Boy by Leo Butler is a play which premiered at the Almeida Theatre in 2016. It was directed by Sacha Wares, and featured Frankie Fox in the lead role.

==Reviews==
The play received excellent reviews with Paul Taylor from The Independent stating that the play was "an unforgettable 80 minutes" while Mark Shenton writing for London Theatre stated "I was bowled over and knocked sideways by Boy. It proves to be stunningly articulate about an inarticulate teenager. As he is buffeted, jostled, excluded and intimated on all sides, it speaks profoundly of London today."

Fiona Mountford of The Evening Standard praised lead actor, Frankie Fox, writing "Fox’s haunted eyes and subtly shifting speech patterns tell us more than the deliberate impersonality of Leo Butler’s crafty script, with its overlapping dialogues. Liam is simply a face in the crowd, a victim of the new austerity era. He could be — is — one of countless young people today.".

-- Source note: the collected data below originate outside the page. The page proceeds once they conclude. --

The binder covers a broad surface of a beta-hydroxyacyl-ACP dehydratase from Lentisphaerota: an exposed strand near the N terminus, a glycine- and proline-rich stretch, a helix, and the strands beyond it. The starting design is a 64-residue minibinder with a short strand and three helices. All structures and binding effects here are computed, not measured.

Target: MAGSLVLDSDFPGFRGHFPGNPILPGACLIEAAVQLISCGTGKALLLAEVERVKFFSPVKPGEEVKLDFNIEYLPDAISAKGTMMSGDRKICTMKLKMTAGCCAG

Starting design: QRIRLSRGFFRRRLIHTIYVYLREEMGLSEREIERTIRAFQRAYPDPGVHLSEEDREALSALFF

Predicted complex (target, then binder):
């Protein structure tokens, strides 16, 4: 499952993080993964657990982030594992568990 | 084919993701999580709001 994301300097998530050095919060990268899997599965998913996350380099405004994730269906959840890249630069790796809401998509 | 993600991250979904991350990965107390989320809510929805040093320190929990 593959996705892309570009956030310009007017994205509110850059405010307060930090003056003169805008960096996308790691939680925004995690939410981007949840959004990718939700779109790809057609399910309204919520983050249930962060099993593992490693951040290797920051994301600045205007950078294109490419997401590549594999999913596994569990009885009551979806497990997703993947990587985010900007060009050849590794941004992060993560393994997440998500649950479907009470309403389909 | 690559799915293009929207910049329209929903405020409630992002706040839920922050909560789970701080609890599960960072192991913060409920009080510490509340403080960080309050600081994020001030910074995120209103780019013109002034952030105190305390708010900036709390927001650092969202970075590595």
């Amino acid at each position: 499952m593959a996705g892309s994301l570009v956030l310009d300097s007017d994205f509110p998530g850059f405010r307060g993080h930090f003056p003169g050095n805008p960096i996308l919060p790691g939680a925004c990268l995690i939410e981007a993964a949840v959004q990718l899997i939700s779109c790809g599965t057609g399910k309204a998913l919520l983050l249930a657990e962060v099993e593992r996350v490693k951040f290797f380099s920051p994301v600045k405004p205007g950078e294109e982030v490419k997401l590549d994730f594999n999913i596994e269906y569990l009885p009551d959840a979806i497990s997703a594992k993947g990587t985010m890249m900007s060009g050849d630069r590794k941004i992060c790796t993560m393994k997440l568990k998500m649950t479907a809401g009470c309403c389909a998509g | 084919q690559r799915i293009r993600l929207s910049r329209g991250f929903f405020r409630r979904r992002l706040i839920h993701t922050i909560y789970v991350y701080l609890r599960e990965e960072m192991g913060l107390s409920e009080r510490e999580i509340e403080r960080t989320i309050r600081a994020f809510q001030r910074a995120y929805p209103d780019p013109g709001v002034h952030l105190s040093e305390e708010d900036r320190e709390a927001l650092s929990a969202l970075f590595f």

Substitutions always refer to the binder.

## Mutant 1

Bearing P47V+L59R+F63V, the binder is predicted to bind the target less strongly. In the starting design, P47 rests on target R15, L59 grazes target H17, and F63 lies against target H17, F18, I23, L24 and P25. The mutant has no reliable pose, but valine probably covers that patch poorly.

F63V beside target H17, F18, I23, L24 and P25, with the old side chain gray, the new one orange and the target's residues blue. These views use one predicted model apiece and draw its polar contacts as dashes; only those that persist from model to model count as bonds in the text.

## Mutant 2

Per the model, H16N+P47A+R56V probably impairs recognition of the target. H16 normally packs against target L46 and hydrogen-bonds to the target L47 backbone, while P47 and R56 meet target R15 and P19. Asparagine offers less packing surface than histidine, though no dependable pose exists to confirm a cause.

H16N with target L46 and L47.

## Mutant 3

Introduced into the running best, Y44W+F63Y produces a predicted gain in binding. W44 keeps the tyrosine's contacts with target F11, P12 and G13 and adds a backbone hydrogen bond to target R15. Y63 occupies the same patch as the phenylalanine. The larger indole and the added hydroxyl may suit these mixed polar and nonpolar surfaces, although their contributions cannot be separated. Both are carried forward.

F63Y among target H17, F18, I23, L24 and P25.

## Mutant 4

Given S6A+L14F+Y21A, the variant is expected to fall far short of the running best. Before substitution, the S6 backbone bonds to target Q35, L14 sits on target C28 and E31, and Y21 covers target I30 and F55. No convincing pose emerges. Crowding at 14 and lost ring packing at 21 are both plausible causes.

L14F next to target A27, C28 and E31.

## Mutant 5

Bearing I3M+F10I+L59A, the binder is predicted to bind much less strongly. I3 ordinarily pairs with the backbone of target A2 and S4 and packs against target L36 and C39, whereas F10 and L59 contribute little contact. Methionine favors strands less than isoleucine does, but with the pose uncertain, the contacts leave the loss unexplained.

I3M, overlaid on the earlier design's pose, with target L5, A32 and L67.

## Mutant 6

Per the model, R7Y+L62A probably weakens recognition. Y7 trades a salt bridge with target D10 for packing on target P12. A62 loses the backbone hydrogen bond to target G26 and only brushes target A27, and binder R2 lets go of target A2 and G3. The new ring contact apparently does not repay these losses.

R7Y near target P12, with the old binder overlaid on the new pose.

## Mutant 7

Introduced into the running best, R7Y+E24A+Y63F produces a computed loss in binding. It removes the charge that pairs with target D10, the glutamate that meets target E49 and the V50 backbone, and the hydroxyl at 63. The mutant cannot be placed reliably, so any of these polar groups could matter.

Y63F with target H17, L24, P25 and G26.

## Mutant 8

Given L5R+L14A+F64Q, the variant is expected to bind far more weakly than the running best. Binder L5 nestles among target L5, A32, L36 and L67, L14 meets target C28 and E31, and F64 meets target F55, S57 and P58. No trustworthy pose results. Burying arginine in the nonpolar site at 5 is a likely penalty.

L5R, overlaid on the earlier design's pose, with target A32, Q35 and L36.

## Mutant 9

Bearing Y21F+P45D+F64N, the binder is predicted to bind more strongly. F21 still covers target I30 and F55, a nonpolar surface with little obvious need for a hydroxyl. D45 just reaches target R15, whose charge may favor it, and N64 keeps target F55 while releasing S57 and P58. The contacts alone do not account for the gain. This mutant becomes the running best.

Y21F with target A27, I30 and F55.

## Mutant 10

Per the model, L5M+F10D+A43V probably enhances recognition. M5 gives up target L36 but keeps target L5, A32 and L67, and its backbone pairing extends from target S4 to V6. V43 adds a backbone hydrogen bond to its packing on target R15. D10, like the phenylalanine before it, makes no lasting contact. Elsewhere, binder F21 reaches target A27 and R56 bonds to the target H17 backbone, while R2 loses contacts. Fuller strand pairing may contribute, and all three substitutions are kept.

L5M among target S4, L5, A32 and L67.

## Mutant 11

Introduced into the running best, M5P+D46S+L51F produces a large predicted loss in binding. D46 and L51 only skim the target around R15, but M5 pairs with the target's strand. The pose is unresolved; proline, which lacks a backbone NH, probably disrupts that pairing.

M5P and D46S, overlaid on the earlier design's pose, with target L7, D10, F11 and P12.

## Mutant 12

Jane Schilling from The Daily Telegraph also commended the play, writing that "the influence of Beckett is clearly visible in Butler’s new play, in which aimlessness is distilled with alchemical concentration into poetry", while praising the "director/designer team of Sacha Wares and Miriam Buether who bring to this bleak parable of alienation a staging of beautiful complexity."

Reviewing the play for The Financial Times, Sarah Hemming described the production as "Quiet, undemonstrative and compassionate, this is a devastating portrait of life for those young people at the bottom of the pile in contemporary Britain. Butler’s play appears simple but is in fact very skilful. He essentially dramatises an experience that is fundamentally antithetical to dramatic narrative. There’s no significant action, no progress, no meaningful dialogue or conflict. And he gives voice to a boy whose largest problem is his inarticulacy."

Phillip Fisher writing for The British Theatre Guide declared that Boy "might well be the best new play that you see in 2016. Leo Butler has written an immersive piece that can best be conveyed by asking readers to imagine that James Joyce's Ulysses has been updated to South London today in an effort to let them feel the city's heartbeat, a symbol that the soundscape hammers home throughout the 75-minute running time."

Victoria Sadler of The Huffington Post described the play as "painfully beautiful. An unequivocally brave production," and "a searing indictment of what our society has become, and what trials we force those on the margins to overcome."

Susannah Clapp, writing for The Observer declared that "London in 2016 has made it on to the stage. Vitally. The fleeting scenes that make up Boy might have blown in like scrap paper from the pavements outside the Almeida. Returning outside, you look and hear differently."

Writing for Time Out, the reviewer Andrzej Lukowski commented that "anyone familiar with the name Sacha Wares will know all her direction is fancy. Though relentlessly visually stimulating, it also feel like an installation that mimics the enervating monotony of trying to occupy yourself on the streets all day. It’s not a play to make you feel good about the world. But it’s an audacious piece of theatre-making that’s does its bit through sheer depth of empathy."

The Economist also wrote that the production "aims for universals; it is a play about the Liam-types who haunt every city—the worldwide problem of the lost young man. Its language certainly translates. Mr Butler, with his gift both for language and loaded silences, gets as close as anyone has to the malaise and disenchantment of modern youth."